▼

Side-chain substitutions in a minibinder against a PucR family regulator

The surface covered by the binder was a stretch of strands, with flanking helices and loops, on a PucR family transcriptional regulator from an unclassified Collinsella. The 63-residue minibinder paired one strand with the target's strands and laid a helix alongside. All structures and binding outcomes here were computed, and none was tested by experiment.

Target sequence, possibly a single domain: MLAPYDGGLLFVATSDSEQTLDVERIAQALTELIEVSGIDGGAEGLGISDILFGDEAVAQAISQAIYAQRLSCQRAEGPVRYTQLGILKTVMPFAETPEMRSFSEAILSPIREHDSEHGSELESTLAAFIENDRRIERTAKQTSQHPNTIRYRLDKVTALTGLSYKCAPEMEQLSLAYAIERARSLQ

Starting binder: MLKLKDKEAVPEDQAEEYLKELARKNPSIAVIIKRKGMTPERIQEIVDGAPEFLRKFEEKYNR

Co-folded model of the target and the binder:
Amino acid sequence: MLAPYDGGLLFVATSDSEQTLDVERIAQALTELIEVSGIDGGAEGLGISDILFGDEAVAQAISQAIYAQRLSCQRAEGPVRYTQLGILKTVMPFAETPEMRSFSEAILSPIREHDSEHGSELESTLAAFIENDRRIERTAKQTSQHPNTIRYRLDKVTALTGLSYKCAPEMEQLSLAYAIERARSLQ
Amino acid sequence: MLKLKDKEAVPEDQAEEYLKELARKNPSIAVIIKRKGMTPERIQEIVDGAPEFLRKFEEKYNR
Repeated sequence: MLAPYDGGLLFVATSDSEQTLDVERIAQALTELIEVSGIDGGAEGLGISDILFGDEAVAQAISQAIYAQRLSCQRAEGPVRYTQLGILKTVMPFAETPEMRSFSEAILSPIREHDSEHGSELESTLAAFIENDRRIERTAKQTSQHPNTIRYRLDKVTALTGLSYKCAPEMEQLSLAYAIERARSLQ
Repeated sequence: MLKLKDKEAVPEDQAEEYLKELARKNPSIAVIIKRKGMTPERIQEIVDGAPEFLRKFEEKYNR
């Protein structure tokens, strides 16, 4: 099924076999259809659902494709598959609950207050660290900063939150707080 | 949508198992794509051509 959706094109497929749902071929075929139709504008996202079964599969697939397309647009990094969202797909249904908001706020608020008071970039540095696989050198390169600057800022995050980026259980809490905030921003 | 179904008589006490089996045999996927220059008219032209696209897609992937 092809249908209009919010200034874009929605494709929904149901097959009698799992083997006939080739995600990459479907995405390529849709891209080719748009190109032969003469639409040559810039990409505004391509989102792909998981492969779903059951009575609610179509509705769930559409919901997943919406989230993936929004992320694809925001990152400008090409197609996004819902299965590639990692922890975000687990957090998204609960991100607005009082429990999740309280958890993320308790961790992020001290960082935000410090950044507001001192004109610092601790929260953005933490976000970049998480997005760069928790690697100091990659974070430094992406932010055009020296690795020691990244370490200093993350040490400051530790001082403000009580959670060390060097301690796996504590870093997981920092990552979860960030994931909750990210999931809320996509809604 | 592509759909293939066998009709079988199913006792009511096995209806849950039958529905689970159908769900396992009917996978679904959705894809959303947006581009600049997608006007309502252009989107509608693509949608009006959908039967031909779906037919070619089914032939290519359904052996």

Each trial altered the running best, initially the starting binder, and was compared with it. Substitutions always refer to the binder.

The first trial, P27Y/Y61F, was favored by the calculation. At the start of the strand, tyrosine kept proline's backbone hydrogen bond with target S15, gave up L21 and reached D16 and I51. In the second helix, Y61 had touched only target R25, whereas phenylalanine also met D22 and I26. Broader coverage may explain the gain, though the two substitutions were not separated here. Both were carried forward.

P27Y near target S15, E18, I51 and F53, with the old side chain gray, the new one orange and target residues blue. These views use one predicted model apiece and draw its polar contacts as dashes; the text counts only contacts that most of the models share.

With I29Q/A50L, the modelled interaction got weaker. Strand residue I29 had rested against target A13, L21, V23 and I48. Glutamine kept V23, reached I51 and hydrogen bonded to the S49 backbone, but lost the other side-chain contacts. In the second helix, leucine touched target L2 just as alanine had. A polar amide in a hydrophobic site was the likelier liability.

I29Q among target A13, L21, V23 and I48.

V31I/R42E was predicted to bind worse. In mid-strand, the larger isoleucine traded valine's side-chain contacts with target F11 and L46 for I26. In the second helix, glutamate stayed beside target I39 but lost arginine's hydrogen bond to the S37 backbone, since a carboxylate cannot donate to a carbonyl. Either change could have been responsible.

▲

• **The problem**
A faithful, complete copy of the entries above is required.

• **Response area**
Side-chain substitutions in a minibinder against a PucR family regulator

The surface covered by the binder was a stretch of strands, with flanking helices and loops, on a PucR family transcriptional regulator from an unclassified Collinsella. The 63-residue minibinder paired one strand with the target's strands and laid a helix alongside. All structures and binding outcomes here were computed, and none was tested by experiment.

Target sequence, possibly a single domain: MLAPYDGGLLFVATSDSEQTLDVERIAQALTELIEVSGIDGGAEGLGISDILFGDEAVAQAISQAIYAQRLSCQRAEGPVRYTQLGILKTVMPFAETPEMRSFSEAILSPIREHDSEHGSELESTLAAFIENDRRIERTAKQTSQHPNTIRYRLDKVTALTGLSYKCAPEMEQLSLAYAIERARSLQ

Starting binder: MLKLKDKEAVPEDQAEEYLKELARKNPSIAVIIKRKGMTPERIQEIVDGAPEFLRKFEEKYNR

Co-folded model of the target and the binder:
Amino acid sequence: MLAPYDGGLLFVATSDSEQTLDVERIAQALTELIEVSGIDGGAEGLGISDILFGDEAVAQAISQAIYAQRLSCQRAEGPVRYTQLGILKTVMPFAETPEMRSFSEAILSPIREHDSEHGSELESTLAAFIENDRRIERTAKQTSQHPNTIRYRLDKVTALTGLSYKCAPEMEQLSLAYAIERARSLQ
Amino acid sequence: MLKLKDKEAVPEDQAEEYLKELARKNPSIAVIIKRKGMTPERIQEIVDGAPEFLRKFEEKYNR
Repeated sequence: MLAPYDGGLLFVATSDSEQTLDVERIAQALTELIEVSGIDGGAEGLGISDILFGDEAVAQAISQAIYAQRLSCQRAEGPVRYTQLGILKTVMPFAETPEMRSFSEAILSPIREHDSEHGSELESTLAAFIENDRRIERTAKQTSQHPNTIRYRLDKVTALTGLSYKCAPEMEQLSLAYAIERARSLQ
Repeated sequence: MLKLKDKEAVPEDQAEEYLKELARKNPSIAVIIKRKGMTPERIQEIVDGAPEFLRKFEEKYNR
């Protein structure tokens, strides 16, 4: 099924076999259809659902494709598959609950207050660290900063939150707080 | 949508198992794509051509 959706094109497929749902071929075929139709504008996202079964599969697939397309647009990094969202797909249904908001706020608020008071970039540095696989050198390169600057800022995050980026259980809490905030921003 | 179904008589006490089996045999996927220059008219032209696209897609992937 092809249908209009919010200034874009929605494709929904149901097959009698799992083997006939080739995600990459479907995405390529849709891209080719748009190109032969003469639409040559810039990409505004391509989102792909998981492969779903059951009575609610179509509705769930559409919901997943919406989230993936929004992320694809925001990152400008090409197609996004819902299965590639990692922890975000687990957090998204609960991100607005009082429990999740309280958890993320308790961790992020001290960082935000410090950044507001001192004109610092601790929260953005933490976000970049998480997005760069928790690697100091990659974070430094992406932010055009020296690795020691990244370490200093993350040490400051530790001082403000009580959670060390060097301690796996504590870093997981920092990552979860960030994931909750990210999931809320996509809604 | 592509759909293939066998009709079988199913006792009511096995209806849950039958529905689970159908769900396992009917996978679904959705894809959303947006581009600049997608006007309502252009989107509608693509949608009006959908039967031909779906037919070619089914032939290519359904052996």

Each trial altered the running best, initially the starting binder, and was compared with it. Substitutions always refer to the binder.

The first trial, P27Y/Y61F, was favored by the calculation. At the start of the strand, tyrosine kept proline's backbone hydrogen bond with target S15, gave up L21 and reached D16 and I51. In the second helix, Y61 had touched only target R25, whereas phenylalanine also met D22 and I26. Broader coverage may explain the gain, though the two substitutions were not separated here. Both were carried forward.

P27Y near target S15, E18, I51 and F53, with the old side chain gray, the new one orange and target residues blue. These views use one predicted model apiece and draw its polar contacts as dashes; the text counts only contacts that most of the models share.

With I29Q/A50L, the modelled interaction got weaker. Strand residue I29 had rested against target A13, L21, V23 and I48. Glutamine kept V23, reached I51 and hydrogen bonded to the S49 backbone, but lost the other side-chain contacts. In the second helix, leucine touched target L2 just as alanine had. A polar amide in a hydrophobic site was the likelier liability.

I29Q among target A13, L21, V23 and I48.

V31I/R42E was predicted to bind worse. In mid-strand, the larger isoleucine traded valine's side-chain contacts with target F11 and L46 for I26. In the second helix, glutamate stayed beside target I39 but lost arginine's hydrogen bond to the S37 backbone, since a carboxylate cannot donate to a carbonyl. Either change could have been responsible.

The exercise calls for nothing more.